Mais refuser de prendre en compte leur dimension formative, notamment pour l’accès aux études scientifiques, conduit à des stratégies qui produisent l’inverse de l’objectif initial [12]. La diminution de l’offre de mathématiques entraîne celle de l’ensemble des disciplines scientifiques et préserve finalement la hiérarchie antérieure. Ici, paradoxalement, la baisse des heures offertes [13] accroît la fonction sélective des mathématiques, en raison de leur accès réduit dans les parcours obligatoires.
Plus d’inégalités dans les répartitions des élèves en sciences, au seul bénéfice des mieux dotés
Avec la réduction de trois à deux enseignements de spécialité en terminale, la spécialisation précoce imposée par la réforme rend incompatible la polyvalence scientifique et un enseignement de mathématiques avancé [14] qui était la règle dans l’ancienne série S. De plus, les élèves sont moins nombreux dans chaque discipline [15]. Seuls les inscrits dans la discipline gagnent des heures alors qu’ils en avaient déjà le plus lorsque tous les autres n’ont plus rien. La réforme accroît donc les inégalités entre les élèves pour les sciences.
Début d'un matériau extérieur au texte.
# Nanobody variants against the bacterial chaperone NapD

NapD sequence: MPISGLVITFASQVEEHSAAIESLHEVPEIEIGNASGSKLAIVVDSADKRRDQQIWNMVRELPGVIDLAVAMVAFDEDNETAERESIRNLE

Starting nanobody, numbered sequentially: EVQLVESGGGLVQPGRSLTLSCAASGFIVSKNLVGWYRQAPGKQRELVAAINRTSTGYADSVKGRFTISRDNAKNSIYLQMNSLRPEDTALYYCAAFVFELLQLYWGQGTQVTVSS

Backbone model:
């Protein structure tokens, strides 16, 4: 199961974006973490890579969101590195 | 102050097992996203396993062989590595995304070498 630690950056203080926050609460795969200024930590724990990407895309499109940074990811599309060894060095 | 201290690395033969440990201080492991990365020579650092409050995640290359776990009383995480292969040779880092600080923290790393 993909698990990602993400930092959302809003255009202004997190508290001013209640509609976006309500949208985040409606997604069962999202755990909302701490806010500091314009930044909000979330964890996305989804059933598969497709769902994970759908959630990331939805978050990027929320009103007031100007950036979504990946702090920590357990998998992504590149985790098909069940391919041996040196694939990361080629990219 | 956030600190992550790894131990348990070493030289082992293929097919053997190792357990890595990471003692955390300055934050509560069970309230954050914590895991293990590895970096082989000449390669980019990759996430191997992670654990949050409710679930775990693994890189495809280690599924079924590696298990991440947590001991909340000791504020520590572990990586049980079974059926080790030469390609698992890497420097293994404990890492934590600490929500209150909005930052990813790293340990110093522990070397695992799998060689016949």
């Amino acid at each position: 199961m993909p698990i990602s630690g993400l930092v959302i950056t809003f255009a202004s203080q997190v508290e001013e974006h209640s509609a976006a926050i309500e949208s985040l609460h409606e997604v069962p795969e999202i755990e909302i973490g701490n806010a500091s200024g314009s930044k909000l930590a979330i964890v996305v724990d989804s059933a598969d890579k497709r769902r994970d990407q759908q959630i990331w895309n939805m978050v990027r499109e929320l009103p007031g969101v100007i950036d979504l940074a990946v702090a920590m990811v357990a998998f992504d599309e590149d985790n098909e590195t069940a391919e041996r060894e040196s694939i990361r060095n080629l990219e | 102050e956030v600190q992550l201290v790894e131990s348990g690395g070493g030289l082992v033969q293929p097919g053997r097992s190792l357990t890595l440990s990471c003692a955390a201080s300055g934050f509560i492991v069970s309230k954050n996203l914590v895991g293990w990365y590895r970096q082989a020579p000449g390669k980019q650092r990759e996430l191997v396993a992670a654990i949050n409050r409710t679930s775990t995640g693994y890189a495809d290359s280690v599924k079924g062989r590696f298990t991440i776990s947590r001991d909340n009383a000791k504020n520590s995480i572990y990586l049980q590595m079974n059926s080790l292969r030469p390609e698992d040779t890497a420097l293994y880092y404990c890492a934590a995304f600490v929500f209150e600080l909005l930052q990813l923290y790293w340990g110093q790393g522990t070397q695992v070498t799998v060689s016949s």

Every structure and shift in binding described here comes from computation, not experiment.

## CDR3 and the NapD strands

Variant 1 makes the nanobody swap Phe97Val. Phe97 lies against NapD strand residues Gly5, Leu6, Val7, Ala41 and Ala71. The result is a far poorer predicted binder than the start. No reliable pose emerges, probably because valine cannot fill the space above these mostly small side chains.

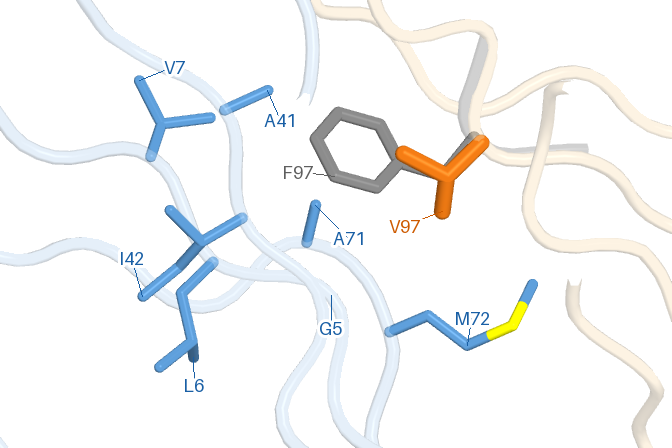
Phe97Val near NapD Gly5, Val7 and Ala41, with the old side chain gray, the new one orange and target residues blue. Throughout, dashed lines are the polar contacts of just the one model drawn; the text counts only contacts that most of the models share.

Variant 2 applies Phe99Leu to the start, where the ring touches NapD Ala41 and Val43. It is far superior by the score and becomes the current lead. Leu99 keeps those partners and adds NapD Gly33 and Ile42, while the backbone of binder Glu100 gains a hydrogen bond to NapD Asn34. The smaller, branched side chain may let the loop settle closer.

Le déséquilibre est particulièrement important en mathématiques : si 25 % des garçons gagnent environ 1 h de maths en terminale, avec 9 h au lieu de 8 h, 67 % des filles se retrouvent avec 3 h ou rien en 2023 contre 18 % en 2019. En affectant des moyens supplémentaires à une formation intensive devenue optionnelle en mathématiques dans un contexte de réduction globale de l’offre de sciences, la réforme avantage un public surtout masculin et socialement très favorisé au détriment de celles et ceux à qui la possibilité d’une formation avancée est restreinte ou supprimée. Elle augmente les inégalités sociales et de genre dans les parcours scientifiques.
Comment se féliciter de l’ajout d’1 h de mathématiques facultatives en terminale pour 60 000 élèves qui en auraient eu 8 h auparavant sans parler des conséquences de la perte des mathématiques pour 120 000 élèves, faute de choix ou d’enseignement adapté ? Des inégalités de genre ainsi créées ? De la perte des 50 000 élèves dans les parcours scientifiques [16] pour les prochaines années ? Quel est l’apport réel d’un enseignement de culture scientifique pour des élèves en parcours scientifique ?
Ces questions devraient faire l’objet d’une étude critique sur ces choix politiques dont les impacts risquent de coûter bien plus que les économies faites sur ces années du lycée.
Une réforme en rupture vis-à-vis de la place des sciences dans la démocratisation scolaire
Estimer avoir « remusclé les mathématiques et les sciences » se fonde sur l’hypothèse que seuls les élèves à très forte dominante mathématique suffiront à répondre aux besoins croissants en « talents » scientifiques réclamés par les entreprises. La réforme prend le risque de délaisser les autres voies menant aux emplois nécessitant des bases larges et solides dans des domaines scientifiques et techniques, ou d’oublier que les savoir-faire scientifiques ne reposent pas simplement sur la compétition mathématique.
Ce renoncement à l’ambition d’une formation large aux sciences au lycée aboutit aujourd’hui à une rupture inédite dans la Ve république. Alors que la France se place comme l’un des pays de l’OCDE (Organisation de Coopération et de Développement Économiques) formant le plus de diplômés scientifiques de niveau master, il présage d’une dynamique nouvelle de la puissance scientifique du pays pour l’avenir, réduite à son élite la plus prestigieuse et la plus socialement déterminée.
En ces temps incertains, la stabilité apparente de l’offre de sciences après les bouleversements majeurs de la réforme illustre remarquablement une stratégie intemporelle pour préserver l’ordre établi : « il faut que tout change pour que rien ne change » [17].